**Work to be completed:**
Copy out the data line by line exactly, from its start to the line bearing "Folding the sequences", inclusive.

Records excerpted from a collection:
----

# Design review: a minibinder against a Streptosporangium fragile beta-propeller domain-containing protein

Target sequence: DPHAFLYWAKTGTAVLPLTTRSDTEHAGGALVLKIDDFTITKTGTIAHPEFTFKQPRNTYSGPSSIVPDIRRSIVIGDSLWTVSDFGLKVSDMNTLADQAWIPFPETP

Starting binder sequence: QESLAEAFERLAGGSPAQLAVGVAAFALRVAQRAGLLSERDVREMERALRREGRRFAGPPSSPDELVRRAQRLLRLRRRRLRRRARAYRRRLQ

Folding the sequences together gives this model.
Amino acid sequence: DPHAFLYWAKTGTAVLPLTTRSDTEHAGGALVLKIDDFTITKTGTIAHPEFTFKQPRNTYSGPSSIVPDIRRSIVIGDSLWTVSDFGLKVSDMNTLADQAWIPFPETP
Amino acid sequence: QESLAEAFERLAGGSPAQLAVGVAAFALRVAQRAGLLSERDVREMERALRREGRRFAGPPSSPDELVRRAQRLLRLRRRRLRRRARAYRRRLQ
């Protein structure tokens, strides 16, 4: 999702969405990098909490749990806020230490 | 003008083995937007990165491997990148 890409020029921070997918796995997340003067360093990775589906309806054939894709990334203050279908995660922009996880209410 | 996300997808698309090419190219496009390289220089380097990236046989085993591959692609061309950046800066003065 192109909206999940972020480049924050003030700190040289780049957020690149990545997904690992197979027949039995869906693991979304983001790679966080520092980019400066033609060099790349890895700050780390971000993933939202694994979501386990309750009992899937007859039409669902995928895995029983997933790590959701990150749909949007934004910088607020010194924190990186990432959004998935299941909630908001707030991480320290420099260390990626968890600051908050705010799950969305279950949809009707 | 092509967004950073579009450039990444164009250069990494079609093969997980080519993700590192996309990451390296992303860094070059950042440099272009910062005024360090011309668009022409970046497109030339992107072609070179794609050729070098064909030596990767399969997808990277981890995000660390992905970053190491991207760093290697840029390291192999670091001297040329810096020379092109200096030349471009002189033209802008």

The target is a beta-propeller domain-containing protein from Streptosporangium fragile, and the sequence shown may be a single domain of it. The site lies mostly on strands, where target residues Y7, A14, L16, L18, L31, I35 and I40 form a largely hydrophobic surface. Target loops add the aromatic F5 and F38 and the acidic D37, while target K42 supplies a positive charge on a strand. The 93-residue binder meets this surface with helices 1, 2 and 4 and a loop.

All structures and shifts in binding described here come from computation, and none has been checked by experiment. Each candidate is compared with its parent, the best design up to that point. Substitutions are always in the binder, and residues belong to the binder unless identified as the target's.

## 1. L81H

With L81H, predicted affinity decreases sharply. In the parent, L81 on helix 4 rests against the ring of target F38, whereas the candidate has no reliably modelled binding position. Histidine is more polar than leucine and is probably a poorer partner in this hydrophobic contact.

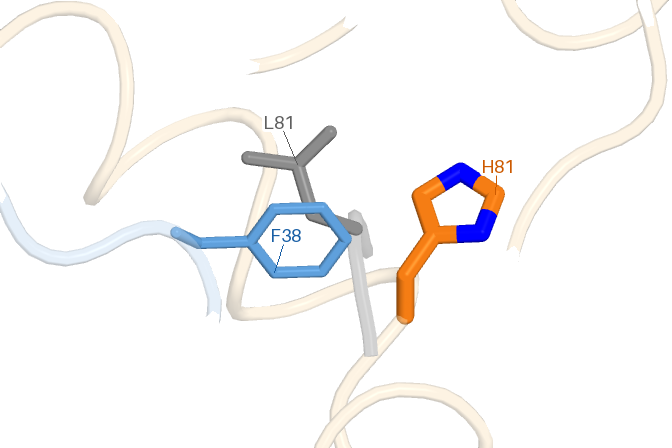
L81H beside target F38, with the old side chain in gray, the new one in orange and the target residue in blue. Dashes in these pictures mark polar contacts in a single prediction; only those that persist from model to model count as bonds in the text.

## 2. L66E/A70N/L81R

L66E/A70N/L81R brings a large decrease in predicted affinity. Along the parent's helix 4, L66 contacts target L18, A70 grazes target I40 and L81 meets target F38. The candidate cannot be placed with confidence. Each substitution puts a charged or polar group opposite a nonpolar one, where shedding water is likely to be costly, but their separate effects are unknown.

----

**Exercise response:**
# Design review: a minibinder against a Streptosporangium fragile beta-propeller domain-containing protein

Target sequence: DPHAFLYWAKTGTAVLPLTTRSDTEHAGGALVLKIDDFTITKTGTIAHPEFTFKQPRNTYSGPSSIVPDIRRSIVIGDSLWTVSDFGLKVSDMNTLADQAWIPFPETP

Starting binder sequence: QESLAEAFERLAGGSPAQLAVGVAAFALRVAQRAGLLSERDVREMERALRREGRRFAGPPSSPDELVRRAQRLLRLRRRRLRRRARAYRRRLQ

Folding the sequences together gives this model.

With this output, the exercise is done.